5. L’inizio del movimento poujadista avvenne nel 1953 con una rivolta dei commercianti in un piccolo comune al centro della Francia. Pierre Poujade parlò di ‘’forchettoni’’, ‘’eminenze’’, ‘’Stato vampiro’’, ‘’senza patria’’ ed altre sparate populistiche da dare in pasto ai bottegai francesi. Fondò un movimento sindacale, l’Unione della Difesa dei Commercianti e Artigiani (UDCA), a cui aderì, inizialmente, anche Jean-Marie Le Pen, poi nota esponente della estrema destra francese. Chi vorrà approfondire la storia di questo movimento (negli stessi anni in Italia abbiamo in Fronte dell’uomo qualunque) vedrà che i gruppi sociali reagiscono in modo simile al ripresentarsi, continuo ed insanabile (l'unica soluzione è una rivoluzione sociale), di situazioni di instabilità. Gli esempi storici non mancano, quindi, ci si può sbizzarrire con le ricerche.

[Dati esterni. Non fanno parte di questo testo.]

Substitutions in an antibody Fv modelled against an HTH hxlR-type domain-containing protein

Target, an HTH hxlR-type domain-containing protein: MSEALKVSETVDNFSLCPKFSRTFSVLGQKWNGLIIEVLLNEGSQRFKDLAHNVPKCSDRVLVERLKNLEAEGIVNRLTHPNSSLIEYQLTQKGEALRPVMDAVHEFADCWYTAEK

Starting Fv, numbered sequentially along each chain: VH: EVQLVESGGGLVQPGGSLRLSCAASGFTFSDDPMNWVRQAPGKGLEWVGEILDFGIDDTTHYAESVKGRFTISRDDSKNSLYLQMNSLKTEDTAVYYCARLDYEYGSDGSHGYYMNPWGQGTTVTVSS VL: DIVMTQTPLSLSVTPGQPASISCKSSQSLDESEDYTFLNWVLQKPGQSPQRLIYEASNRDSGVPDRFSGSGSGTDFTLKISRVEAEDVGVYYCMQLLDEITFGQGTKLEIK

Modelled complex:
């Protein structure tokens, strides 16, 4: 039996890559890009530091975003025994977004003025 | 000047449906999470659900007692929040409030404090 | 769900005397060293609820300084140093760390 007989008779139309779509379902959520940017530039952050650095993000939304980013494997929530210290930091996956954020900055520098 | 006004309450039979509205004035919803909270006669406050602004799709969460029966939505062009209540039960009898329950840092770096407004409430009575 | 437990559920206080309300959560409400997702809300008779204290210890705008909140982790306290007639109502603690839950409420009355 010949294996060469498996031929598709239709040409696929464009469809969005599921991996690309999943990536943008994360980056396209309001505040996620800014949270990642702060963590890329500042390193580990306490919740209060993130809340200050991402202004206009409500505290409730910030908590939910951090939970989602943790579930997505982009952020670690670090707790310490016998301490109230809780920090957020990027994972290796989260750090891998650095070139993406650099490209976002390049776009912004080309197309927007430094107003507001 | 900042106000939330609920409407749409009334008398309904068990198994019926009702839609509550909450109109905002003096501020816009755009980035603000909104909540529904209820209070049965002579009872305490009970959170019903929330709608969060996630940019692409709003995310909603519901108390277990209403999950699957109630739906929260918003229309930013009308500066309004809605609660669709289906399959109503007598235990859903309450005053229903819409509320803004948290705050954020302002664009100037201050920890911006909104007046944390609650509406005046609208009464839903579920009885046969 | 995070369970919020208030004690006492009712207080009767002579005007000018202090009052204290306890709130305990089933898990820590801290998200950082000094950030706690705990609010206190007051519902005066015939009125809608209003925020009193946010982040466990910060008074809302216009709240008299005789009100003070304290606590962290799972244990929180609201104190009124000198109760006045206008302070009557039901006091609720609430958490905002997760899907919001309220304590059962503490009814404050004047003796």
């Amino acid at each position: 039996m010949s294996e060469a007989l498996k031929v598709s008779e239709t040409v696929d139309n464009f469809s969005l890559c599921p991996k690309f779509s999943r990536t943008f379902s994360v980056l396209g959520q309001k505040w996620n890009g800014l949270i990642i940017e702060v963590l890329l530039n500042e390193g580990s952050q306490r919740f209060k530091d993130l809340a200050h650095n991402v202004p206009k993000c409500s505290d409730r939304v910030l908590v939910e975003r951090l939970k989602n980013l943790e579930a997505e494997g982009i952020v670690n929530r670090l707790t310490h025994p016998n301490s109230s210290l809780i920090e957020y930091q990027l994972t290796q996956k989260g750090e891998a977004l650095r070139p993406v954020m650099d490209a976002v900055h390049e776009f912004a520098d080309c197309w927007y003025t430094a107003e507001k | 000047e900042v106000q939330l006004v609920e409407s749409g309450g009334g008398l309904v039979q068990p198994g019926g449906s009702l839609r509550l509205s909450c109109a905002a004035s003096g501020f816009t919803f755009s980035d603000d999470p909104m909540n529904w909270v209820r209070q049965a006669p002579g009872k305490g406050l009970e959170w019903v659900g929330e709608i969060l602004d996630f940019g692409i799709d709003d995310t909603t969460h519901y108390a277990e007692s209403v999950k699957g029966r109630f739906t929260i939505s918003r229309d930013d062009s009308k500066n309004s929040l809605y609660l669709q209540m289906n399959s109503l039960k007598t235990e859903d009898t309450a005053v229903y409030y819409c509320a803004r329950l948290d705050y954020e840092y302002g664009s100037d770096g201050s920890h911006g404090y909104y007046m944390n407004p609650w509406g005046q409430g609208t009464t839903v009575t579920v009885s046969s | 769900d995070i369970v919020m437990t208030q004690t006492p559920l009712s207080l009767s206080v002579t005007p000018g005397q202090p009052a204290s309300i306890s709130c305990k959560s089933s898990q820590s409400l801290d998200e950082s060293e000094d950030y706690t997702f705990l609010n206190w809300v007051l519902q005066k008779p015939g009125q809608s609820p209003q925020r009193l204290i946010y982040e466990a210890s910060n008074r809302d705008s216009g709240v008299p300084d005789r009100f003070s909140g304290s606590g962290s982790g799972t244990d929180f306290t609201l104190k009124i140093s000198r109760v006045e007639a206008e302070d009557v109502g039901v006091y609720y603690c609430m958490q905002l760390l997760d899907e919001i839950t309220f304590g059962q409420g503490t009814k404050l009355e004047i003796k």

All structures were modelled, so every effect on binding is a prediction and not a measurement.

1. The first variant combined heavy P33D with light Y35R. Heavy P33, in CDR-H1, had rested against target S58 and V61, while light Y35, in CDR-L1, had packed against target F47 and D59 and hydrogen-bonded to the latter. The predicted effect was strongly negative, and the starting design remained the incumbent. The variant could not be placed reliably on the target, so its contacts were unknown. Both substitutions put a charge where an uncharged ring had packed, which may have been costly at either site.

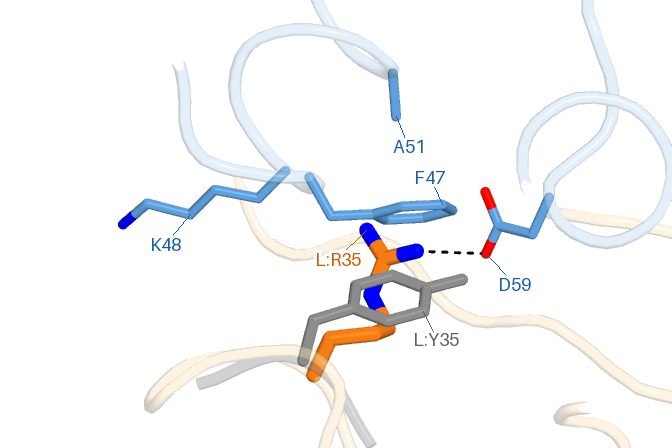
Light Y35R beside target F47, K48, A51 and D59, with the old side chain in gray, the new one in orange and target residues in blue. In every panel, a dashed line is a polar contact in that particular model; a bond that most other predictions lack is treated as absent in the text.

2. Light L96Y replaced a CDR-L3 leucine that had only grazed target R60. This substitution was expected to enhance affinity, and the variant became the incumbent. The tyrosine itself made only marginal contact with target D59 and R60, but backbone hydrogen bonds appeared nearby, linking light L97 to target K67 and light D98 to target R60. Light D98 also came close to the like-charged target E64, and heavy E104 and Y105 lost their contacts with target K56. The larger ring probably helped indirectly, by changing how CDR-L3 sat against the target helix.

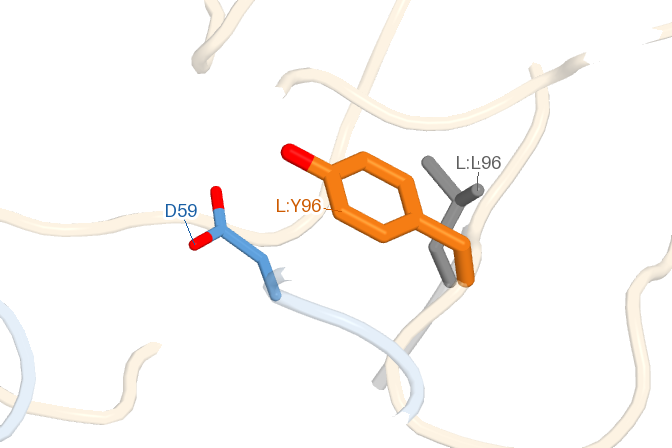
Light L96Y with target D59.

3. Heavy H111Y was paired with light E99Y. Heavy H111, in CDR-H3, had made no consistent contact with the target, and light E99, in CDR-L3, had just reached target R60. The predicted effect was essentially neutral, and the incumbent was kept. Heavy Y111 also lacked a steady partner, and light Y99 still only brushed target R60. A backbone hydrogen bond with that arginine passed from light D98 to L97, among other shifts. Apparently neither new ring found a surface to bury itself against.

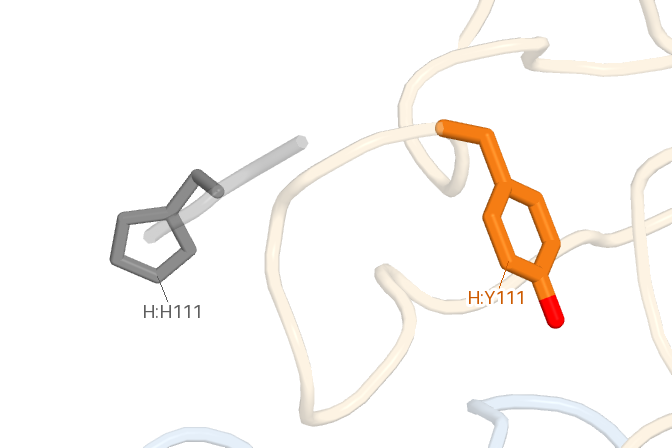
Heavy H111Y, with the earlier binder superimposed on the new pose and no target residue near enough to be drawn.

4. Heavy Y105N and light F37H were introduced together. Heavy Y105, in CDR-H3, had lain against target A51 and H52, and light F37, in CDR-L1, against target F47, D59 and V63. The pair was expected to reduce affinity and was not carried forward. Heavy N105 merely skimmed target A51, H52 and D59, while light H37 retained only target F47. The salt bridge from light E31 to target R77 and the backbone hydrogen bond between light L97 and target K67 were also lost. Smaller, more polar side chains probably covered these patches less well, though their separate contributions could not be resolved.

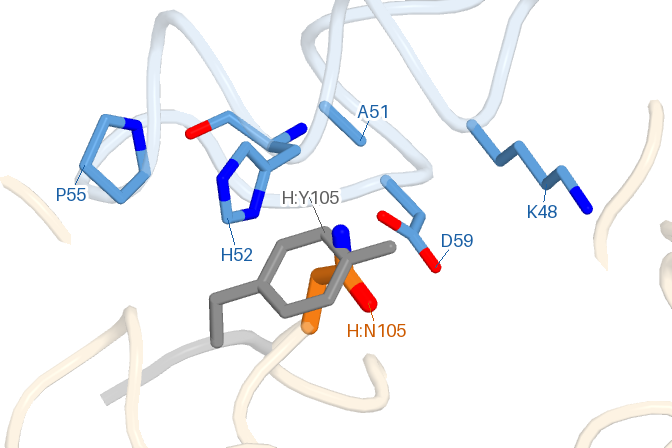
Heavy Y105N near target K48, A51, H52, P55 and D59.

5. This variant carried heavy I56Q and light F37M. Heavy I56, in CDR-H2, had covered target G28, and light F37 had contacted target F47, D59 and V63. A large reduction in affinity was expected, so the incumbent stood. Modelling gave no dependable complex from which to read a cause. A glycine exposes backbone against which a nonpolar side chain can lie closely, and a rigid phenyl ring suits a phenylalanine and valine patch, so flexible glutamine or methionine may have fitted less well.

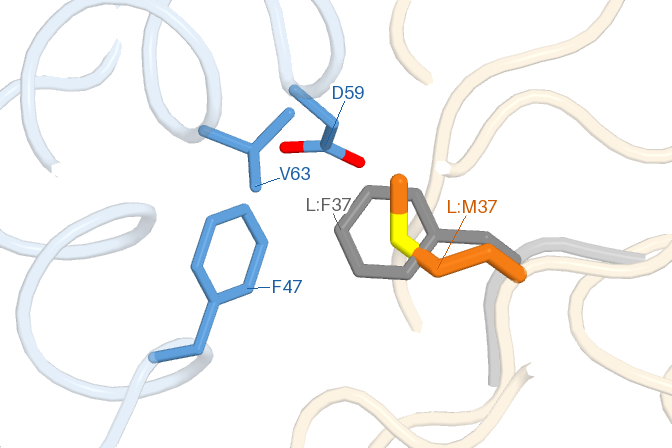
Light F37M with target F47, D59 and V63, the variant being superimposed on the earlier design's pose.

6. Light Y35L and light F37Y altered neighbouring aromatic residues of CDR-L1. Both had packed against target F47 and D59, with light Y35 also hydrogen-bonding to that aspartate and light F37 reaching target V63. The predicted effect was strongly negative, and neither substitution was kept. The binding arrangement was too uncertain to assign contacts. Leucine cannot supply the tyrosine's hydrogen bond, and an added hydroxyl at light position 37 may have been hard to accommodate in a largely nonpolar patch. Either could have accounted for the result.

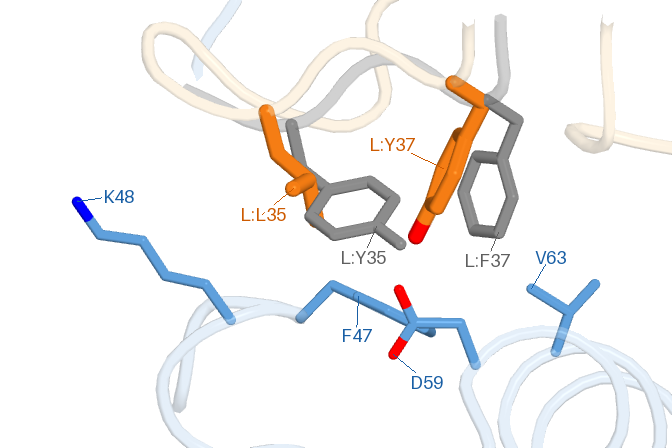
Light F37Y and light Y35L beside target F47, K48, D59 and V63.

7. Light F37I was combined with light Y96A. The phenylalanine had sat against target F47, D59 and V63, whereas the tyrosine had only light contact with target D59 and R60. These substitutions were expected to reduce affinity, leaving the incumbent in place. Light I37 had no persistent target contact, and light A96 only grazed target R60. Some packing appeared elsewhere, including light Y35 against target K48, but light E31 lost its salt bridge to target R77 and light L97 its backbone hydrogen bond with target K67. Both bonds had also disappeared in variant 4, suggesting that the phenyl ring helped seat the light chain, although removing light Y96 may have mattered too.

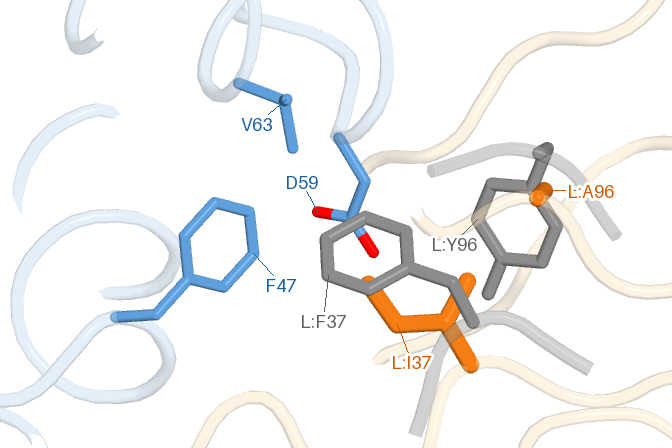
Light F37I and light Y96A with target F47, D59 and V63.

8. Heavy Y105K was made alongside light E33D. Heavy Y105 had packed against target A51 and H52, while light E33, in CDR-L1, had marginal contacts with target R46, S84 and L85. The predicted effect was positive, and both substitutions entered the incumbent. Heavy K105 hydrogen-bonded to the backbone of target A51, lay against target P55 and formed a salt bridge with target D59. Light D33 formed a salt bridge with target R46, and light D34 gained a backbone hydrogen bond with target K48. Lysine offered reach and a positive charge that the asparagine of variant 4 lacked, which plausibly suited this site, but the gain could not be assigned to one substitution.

Politicamente il poujadismo non si integrò dentro il neo-fascismo francese ed appoggiò, in modo alterno, De Gaulle, Pompidou, Mitterrand, Chirac; insomma tutti esponente che spingevano, per un capitalismo francese, libero dall’egemonia Usa. Che dire? Una resistenza folcloristica dei ceti produttivi al processo di integrazione europea e, a conti fatti, questa è la cosa più importante che li accomuna ai forconi siciliani. Più sotto spiegherò (o almeno ci proverò) come mai questi ceti devono essere tolti di mezzo dalla nuova global class.

Posso passare al secondo punto da me indicato.

6. Il governo del mafioso di Arcore è caduto sotto le pressioni delle oligarchie europee che, inizialmente, si sono servite di Berlusconi per asfaltare lo Stato sociale italiano ma, appena il gioco si è fatto duro, hanno capito che questo omino perverso non poteva integrare l’Italia nell’ ‘’imperialismo della Triade’’ (Usa-UE-Giappone). Nei Partiti che si richiamano al ‘’comunismo’’ nessuno si è chiesto, in modo gramsciano, quale ‘’blocco storico’’ mandava (e manda?) avanti il ‘’Berlusca’’ (settori strategici dell’industria nazionale che sono sopravvissuti alle privatizzazioni successive al golpe giudiziario di Mani Pulite) e quale ‘’blocco storico’’ mandava (e manda) avanti la coalizione di centro sinistra (oligarchie anti-nazionali). In questo modo è iniziato uno spettacolo tragi-comico, degno, soltanto, della borghesia stracciona italiota.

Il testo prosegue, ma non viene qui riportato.